▸ **TASK REQUIREMENTS**
Please repeat the lines below exactly. Begin with the line containing "## Round 2: D52L+L57V+N105R" and go on through the line containing "The starting design, a".

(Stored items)
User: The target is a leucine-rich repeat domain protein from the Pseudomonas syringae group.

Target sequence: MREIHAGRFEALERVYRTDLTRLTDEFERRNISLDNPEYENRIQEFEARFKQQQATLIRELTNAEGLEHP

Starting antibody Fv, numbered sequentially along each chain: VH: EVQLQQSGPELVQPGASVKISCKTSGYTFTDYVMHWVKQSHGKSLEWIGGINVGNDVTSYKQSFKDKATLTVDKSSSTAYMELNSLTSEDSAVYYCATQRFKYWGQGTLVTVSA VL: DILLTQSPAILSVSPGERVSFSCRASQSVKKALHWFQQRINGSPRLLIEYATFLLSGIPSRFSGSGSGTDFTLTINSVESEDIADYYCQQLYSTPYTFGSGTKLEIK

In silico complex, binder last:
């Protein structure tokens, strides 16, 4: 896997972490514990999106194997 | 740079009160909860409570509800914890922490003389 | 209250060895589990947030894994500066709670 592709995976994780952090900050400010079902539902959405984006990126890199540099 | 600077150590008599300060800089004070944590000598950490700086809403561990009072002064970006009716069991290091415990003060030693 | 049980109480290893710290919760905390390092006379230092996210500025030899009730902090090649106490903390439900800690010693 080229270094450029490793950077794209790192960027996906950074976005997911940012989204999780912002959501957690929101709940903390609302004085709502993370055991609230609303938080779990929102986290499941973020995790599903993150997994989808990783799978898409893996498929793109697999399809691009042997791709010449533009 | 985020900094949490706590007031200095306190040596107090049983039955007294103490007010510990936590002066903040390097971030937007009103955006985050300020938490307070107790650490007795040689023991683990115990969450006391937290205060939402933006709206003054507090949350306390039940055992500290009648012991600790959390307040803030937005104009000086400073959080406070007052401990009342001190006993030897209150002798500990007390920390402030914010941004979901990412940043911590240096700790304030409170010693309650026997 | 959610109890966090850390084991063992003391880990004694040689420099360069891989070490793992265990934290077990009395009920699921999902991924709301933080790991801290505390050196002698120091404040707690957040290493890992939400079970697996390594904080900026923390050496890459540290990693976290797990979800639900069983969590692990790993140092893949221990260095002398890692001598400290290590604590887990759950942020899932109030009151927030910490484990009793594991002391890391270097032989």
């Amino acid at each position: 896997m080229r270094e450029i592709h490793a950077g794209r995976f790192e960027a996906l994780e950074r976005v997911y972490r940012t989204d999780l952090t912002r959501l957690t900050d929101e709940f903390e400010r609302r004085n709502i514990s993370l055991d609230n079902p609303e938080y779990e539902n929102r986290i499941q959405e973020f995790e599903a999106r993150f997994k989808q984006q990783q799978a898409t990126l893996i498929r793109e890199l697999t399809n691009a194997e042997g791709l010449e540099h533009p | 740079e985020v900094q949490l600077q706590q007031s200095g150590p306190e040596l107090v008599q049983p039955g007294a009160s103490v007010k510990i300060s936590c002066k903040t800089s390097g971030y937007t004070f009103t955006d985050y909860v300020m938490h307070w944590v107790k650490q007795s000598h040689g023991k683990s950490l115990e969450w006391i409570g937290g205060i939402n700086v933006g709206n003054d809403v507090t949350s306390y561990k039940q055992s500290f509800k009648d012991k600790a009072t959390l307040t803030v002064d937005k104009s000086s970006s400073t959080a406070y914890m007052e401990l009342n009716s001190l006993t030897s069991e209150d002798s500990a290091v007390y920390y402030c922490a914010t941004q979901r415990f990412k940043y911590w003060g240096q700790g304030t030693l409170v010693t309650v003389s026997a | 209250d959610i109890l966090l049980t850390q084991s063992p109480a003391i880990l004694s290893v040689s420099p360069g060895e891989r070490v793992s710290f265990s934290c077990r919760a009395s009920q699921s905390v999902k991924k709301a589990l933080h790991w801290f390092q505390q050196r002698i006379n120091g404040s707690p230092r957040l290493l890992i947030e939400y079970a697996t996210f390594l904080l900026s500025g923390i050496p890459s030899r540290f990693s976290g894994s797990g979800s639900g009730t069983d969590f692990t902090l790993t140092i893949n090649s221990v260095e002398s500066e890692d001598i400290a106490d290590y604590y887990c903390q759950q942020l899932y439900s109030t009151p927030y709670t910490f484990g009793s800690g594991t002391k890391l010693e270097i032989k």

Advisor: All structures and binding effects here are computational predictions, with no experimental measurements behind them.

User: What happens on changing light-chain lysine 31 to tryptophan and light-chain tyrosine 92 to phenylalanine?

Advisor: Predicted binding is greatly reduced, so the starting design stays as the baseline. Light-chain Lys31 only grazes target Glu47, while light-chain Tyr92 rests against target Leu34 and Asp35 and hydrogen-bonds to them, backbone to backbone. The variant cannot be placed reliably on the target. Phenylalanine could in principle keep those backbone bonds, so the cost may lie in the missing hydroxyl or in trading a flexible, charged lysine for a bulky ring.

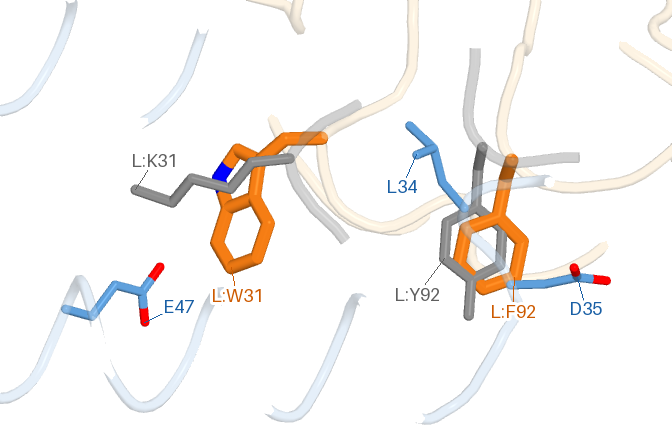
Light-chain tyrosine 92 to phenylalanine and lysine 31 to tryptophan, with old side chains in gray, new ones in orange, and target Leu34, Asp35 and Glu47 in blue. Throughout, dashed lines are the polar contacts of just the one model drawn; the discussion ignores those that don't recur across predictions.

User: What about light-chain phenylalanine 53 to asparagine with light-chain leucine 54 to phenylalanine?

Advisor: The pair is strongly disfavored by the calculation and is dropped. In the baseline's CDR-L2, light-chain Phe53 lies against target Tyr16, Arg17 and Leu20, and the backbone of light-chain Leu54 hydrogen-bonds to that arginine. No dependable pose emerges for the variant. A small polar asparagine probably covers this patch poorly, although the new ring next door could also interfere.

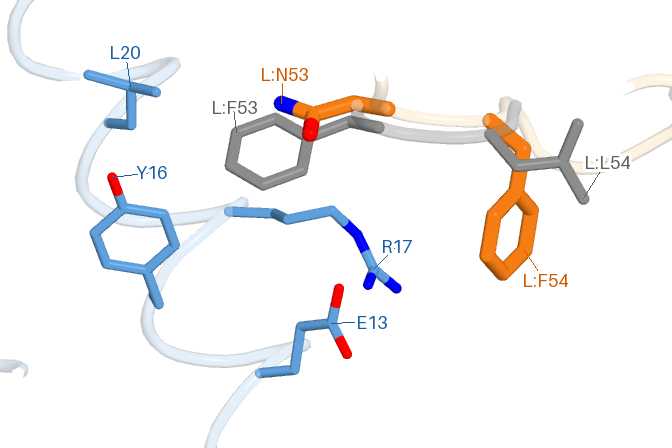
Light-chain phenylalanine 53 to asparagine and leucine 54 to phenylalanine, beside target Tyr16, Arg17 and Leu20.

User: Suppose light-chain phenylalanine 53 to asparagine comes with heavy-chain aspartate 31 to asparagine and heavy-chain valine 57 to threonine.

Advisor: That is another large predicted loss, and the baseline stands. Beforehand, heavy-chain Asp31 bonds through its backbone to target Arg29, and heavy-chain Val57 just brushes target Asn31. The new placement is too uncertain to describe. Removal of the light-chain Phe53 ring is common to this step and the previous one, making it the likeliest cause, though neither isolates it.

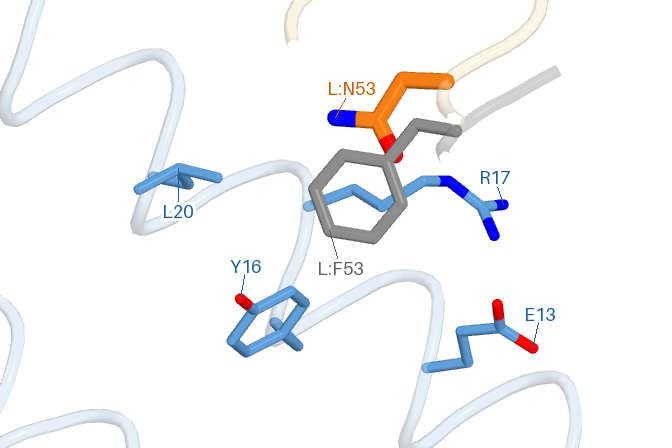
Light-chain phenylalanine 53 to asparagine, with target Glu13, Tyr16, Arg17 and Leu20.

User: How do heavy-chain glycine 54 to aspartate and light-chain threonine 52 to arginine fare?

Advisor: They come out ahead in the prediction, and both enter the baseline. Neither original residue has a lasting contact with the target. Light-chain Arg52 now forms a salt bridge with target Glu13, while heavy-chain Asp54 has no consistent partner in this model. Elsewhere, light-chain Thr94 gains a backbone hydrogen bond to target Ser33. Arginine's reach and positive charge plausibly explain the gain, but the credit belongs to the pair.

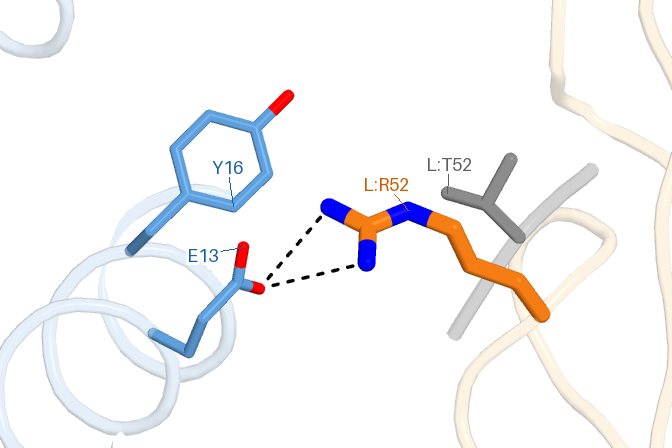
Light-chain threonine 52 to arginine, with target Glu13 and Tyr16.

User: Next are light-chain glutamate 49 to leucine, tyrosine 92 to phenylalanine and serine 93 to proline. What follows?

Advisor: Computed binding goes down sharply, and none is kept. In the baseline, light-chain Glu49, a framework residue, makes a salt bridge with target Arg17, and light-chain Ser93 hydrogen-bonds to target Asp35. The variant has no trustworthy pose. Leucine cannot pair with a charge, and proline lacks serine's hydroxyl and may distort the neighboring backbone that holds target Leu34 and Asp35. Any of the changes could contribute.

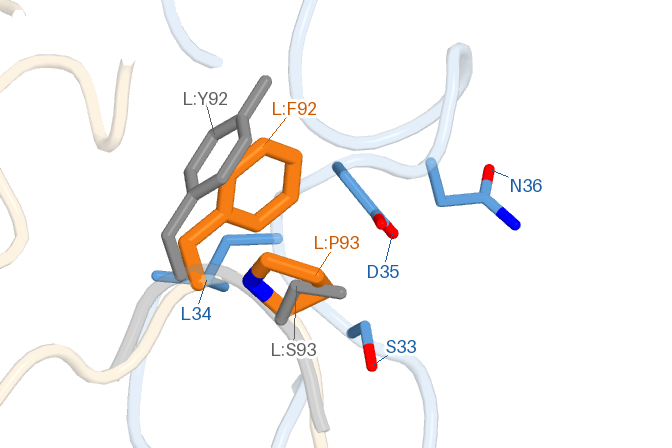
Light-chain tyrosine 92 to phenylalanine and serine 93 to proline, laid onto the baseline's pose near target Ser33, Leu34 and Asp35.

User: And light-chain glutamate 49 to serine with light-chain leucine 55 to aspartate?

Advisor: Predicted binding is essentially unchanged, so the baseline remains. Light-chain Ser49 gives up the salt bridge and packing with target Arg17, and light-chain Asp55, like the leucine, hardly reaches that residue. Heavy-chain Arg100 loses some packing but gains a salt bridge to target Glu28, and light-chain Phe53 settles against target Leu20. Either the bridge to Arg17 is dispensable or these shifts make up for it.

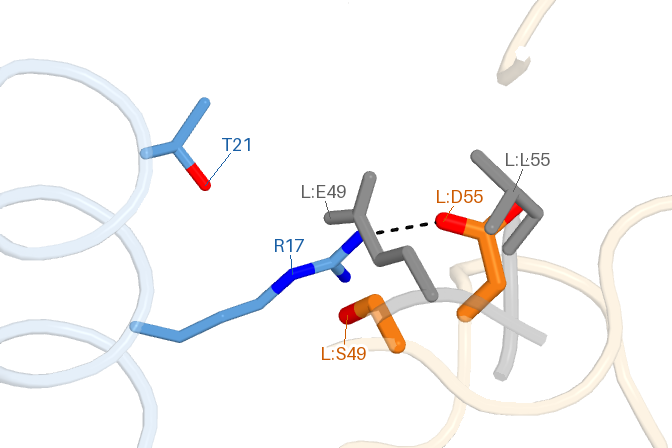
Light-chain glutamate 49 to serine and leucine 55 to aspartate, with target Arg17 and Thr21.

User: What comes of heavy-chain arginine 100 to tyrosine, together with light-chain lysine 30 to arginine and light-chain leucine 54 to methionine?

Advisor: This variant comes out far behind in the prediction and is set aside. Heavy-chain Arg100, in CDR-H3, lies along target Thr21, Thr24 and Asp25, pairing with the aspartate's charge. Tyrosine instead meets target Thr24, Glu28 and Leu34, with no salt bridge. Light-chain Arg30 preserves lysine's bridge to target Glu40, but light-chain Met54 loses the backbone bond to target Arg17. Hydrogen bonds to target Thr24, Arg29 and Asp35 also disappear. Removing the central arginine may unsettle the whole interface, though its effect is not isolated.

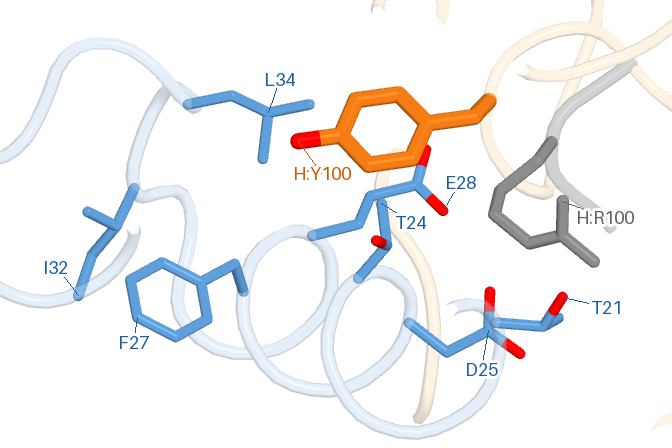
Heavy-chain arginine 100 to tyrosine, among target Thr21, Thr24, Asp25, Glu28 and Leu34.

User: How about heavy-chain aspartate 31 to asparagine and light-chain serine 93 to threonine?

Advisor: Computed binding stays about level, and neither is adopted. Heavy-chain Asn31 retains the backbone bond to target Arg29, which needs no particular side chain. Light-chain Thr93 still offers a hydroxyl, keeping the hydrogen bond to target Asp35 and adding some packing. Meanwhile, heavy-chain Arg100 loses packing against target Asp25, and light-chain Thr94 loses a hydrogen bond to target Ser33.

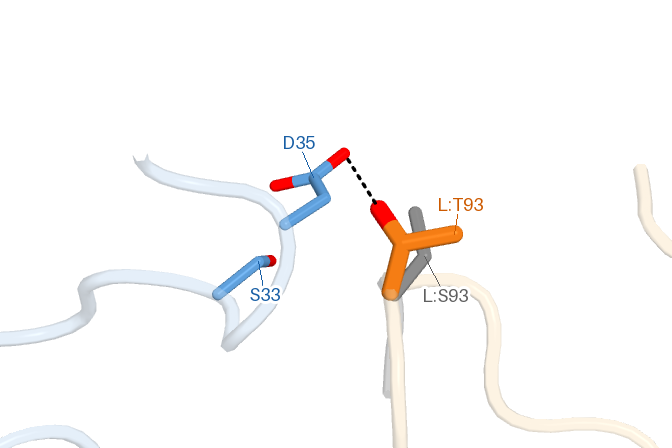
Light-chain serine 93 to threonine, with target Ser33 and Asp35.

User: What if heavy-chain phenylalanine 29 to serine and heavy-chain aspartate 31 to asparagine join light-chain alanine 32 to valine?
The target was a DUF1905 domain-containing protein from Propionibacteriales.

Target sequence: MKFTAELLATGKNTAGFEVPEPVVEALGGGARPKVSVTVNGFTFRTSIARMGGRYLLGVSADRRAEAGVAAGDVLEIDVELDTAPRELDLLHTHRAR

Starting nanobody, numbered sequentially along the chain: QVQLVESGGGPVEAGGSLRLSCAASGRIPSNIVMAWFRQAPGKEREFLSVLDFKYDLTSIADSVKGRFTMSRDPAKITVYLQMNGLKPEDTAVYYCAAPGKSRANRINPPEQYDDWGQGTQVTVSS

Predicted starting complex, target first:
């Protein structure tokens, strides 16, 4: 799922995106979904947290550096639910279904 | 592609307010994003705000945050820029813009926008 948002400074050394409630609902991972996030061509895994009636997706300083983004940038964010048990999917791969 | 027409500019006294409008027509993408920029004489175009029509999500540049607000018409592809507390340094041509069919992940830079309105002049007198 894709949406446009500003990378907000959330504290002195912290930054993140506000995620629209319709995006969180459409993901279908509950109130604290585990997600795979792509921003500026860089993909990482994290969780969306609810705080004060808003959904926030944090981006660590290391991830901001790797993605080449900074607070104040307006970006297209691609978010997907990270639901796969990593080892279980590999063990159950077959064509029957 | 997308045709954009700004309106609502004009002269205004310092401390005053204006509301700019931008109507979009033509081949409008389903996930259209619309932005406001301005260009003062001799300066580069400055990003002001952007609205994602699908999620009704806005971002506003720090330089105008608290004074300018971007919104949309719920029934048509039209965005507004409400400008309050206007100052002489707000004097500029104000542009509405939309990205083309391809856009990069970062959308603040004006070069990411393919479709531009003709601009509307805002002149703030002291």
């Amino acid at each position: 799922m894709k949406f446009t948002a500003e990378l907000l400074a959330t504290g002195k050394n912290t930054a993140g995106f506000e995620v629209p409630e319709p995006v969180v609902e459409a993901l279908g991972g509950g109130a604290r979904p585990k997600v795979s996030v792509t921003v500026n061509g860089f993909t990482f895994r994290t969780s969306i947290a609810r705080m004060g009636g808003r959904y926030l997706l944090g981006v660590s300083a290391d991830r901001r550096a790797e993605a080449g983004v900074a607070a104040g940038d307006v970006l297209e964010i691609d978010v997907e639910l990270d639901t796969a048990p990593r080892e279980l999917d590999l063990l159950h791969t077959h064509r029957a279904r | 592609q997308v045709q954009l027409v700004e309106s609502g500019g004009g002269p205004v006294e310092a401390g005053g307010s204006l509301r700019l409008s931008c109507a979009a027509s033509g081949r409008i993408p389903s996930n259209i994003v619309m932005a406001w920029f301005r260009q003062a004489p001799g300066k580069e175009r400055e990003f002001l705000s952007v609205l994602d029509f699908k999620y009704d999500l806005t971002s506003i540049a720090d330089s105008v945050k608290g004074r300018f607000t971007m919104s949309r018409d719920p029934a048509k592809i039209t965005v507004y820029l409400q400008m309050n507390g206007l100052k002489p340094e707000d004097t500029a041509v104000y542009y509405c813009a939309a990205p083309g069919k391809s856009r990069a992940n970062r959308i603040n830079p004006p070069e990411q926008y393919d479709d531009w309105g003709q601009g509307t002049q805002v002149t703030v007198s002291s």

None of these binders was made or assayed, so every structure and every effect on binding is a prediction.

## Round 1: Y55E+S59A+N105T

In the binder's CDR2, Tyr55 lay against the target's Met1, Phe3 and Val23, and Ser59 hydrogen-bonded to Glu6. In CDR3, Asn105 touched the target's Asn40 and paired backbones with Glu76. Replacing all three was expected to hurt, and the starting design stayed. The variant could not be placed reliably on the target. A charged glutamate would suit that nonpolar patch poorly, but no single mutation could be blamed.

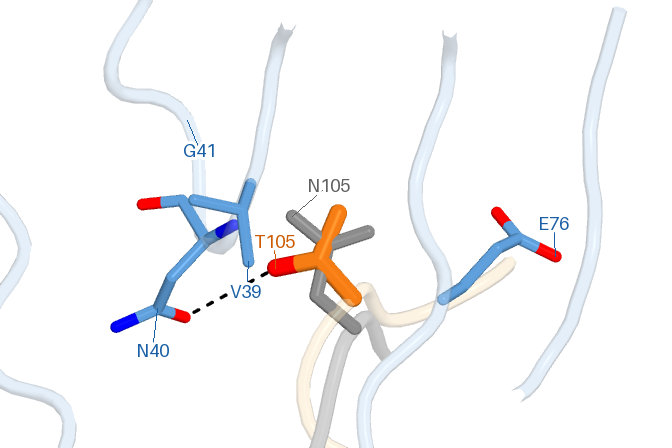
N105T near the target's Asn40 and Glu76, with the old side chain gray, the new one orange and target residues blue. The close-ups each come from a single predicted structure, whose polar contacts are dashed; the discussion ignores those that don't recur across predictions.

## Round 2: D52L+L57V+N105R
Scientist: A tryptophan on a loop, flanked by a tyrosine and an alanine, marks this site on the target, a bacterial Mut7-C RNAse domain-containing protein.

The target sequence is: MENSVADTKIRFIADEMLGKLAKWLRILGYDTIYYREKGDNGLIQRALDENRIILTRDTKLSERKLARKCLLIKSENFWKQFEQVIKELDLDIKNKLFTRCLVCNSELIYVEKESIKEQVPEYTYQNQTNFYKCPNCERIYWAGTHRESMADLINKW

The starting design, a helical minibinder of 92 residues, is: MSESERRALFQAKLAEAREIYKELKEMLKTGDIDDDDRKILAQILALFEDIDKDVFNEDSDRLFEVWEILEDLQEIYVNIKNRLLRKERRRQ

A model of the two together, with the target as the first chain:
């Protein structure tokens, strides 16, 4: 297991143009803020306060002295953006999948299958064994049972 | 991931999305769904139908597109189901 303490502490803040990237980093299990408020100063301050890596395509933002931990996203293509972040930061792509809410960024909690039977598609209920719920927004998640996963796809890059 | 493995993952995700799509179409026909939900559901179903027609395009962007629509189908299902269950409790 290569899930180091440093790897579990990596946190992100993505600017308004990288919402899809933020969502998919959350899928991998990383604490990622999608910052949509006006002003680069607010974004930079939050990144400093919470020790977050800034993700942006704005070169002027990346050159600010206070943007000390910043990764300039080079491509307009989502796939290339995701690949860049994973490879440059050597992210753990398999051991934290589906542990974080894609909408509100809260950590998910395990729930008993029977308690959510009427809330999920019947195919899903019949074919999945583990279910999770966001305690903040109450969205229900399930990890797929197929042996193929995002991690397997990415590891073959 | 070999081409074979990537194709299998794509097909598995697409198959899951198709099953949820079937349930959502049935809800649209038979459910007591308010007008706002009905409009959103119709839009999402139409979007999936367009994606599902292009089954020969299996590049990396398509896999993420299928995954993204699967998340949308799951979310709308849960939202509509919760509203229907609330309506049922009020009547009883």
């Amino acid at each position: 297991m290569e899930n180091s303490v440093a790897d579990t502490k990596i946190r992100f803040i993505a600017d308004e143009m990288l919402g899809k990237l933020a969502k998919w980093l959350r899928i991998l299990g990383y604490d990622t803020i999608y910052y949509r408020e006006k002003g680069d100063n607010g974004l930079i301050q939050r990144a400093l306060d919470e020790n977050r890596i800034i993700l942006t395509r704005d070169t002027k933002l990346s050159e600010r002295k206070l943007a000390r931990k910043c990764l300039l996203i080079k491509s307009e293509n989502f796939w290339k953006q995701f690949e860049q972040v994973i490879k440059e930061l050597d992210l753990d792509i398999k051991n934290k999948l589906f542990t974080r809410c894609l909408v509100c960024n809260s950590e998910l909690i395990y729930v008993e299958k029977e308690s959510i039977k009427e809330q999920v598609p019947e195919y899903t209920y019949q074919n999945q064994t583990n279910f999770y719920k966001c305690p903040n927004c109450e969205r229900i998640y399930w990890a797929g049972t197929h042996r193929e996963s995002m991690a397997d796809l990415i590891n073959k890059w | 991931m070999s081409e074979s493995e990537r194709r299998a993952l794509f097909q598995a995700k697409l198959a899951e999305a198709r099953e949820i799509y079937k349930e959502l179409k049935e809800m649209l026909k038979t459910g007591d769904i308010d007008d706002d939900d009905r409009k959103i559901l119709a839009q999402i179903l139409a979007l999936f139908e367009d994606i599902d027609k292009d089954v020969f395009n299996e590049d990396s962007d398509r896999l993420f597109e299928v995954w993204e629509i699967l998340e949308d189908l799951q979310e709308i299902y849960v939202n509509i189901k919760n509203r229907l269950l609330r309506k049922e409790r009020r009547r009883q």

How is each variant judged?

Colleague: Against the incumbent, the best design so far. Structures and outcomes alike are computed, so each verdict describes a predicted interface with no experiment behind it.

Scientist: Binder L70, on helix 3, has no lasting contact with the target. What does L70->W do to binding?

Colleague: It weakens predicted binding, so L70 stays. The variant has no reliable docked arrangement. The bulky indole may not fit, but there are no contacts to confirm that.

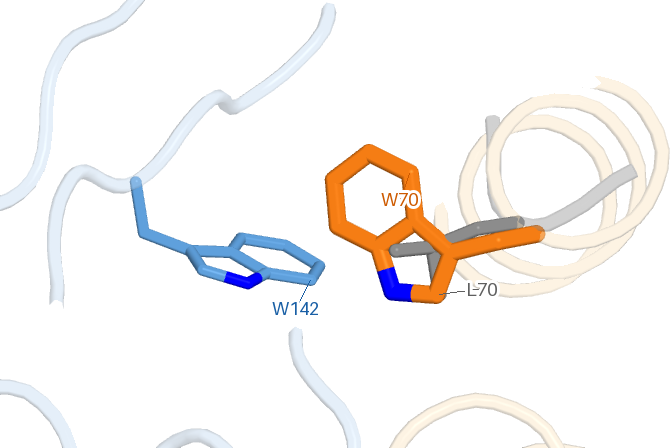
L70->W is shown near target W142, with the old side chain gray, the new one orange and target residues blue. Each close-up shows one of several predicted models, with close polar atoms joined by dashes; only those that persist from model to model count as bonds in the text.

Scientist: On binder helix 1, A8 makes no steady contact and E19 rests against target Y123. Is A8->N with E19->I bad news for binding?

▸ **RESPONSE TO THIS EXERCISE**
## Round 2: D52L+L57V+N105R
Scientist: A tryptophan on a loop, flanked by a tyrosine and an alanine, marks this site on the target, a bacterial Mut7-C RNAse domain-containing protein.

The target sequence is: MENSVADTKIRFIADEMLGKLAKWLRILGYDTIYYREKGDNGLIQRALDENRIILTRDTKLSERKLARKCLLIKSENFWKQFEQVIKELDLDIKNKLFTRCLVCNSELIYVEKESIKEQVPEYTYQNQTNFYKCPNCERIYWAGTHRESMADLINKW

The starting design, a helical minibinder of 92 residues, is: MSESERRALFQAKLAEAREIYKELKEMLKTGDIDDDDRKILAQILALFEDIDKDVFNEDSDRLFEVWEILEDLQEIYVNIKNRLLRKERRRQ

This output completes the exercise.